• **What you need to do**
Which of the lines below include "minibinder"? Each one should be copied out.

• **Source information**

%%

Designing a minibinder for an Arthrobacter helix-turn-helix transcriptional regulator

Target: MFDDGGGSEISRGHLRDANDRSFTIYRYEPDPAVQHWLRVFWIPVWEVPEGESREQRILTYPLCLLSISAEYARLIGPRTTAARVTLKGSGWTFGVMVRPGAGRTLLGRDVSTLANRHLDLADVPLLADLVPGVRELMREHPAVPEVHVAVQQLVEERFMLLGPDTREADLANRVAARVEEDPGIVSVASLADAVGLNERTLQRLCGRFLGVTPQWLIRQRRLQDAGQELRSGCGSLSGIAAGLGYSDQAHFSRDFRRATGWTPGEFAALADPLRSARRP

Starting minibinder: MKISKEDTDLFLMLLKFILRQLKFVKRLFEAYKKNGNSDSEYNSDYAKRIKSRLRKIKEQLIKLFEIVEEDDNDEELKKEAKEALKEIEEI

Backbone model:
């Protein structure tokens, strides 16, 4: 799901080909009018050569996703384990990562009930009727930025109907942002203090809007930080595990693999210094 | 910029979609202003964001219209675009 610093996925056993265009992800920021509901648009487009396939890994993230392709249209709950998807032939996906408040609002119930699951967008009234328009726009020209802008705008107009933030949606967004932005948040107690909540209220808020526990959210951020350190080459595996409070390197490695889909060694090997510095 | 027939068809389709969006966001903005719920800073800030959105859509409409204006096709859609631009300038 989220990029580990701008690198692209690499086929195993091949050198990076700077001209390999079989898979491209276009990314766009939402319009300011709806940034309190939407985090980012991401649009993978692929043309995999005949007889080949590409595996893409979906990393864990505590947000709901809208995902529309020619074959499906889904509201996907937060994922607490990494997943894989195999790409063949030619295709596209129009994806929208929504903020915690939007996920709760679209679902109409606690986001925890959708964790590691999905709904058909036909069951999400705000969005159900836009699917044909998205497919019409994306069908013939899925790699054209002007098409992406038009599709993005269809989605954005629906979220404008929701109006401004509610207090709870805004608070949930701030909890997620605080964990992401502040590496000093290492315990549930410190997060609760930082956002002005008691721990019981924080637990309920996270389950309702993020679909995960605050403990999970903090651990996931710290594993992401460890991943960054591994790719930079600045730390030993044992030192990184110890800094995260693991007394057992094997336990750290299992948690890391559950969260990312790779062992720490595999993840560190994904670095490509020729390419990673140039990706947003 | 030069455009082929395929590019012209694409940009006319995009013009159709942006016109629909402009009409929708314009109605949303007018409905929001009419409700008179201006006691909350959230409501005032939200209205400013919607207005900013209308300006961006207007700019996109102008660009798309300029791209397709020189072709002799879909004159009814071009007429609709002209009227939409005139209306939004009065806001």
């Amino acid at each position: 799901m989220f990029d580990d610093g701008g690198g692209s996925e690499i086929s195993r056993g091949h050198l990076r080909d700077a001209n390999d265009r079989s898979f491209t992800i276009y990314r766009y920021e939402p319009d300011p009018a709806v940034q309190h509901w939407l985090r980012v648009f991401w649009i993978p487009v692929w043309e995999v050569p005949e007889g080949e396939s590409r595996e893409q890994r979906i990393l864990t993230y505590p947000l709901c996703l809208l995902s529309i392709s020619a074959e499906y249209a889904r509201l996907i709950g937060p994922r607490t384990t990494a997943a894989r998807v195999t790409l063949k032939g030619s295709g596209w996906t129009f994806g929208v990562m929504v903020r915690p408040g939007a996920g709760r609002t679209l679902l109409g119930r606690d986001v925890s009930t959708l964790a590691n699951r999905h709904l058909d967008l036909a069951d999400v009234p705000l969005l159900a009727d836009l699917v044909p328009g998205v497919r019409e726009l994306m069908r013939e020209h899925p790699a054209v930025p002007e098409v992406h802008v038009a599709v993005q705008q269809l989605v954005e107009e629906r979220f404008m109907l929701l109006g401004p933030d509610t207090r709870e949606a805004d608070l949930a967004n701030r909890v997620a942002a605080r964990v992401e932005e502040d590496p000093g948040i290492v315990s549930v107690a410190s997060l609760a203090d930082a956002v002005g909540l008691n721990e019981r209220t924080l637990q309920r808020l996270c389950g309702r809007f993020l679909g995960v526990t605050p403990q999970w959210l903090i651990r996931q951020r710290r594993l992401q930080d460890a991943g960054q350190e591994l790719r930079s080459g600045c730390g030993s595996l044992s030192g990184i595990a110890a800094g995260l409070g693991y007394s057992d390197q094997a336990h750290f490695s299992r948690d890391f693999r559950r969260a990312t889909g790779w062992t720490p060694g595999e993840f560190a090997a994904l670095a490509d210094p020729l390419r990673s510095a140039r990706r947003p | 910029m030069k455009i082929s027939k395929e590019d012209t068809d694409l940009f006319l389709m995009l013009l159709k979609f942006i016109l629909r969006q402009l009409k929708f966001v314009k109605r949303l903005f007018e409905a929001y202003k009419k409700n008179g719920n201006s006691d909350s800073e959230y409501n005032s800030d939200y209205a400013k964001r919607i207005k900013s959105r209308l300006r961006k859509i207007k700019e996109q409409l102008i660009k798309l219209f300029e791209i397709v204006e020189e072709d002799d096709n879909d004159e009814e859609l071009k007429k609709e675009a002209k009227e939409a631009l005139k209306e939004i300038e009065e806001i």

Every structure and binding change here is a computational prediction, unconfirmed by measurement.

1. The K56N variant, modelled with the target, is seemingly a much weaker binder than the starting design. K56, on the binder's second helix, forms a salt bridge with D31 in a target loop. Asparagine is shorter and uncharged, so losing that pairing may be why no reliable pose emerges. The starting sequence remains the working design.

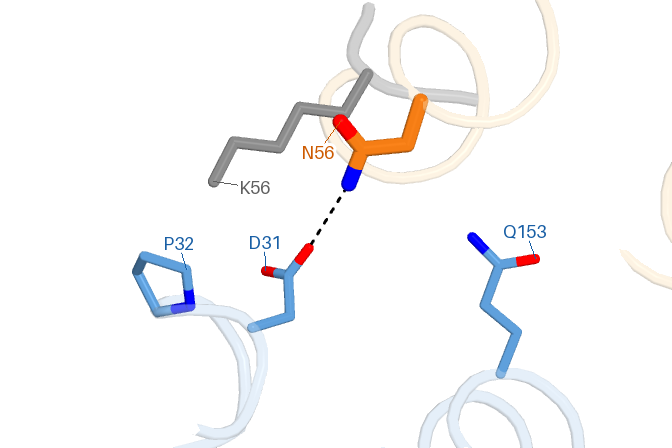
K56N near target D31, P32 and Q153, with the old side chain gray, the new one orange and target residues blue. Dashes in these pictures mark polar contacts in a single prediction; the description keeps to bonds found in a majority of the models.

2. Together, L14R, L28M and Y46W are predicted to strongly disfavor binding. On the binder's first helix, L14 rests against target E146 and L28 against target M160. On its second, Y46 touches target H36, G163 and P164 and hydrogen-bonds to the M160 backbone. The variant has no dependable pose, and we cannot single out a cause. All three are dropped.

%%

• **Answer for the task**
Designing a minibinder for an Arthrobacter helix-turn-helix transcriptional regulator
Starting minibinder: MKISKEDTDLFLMLLKFILRQLKFVKRLFEAYKKNGNSDSEYNSDYAKRIKSRLRKIKEQLIKLFEIVEEDDNDEELKKEAKEALKEIEEI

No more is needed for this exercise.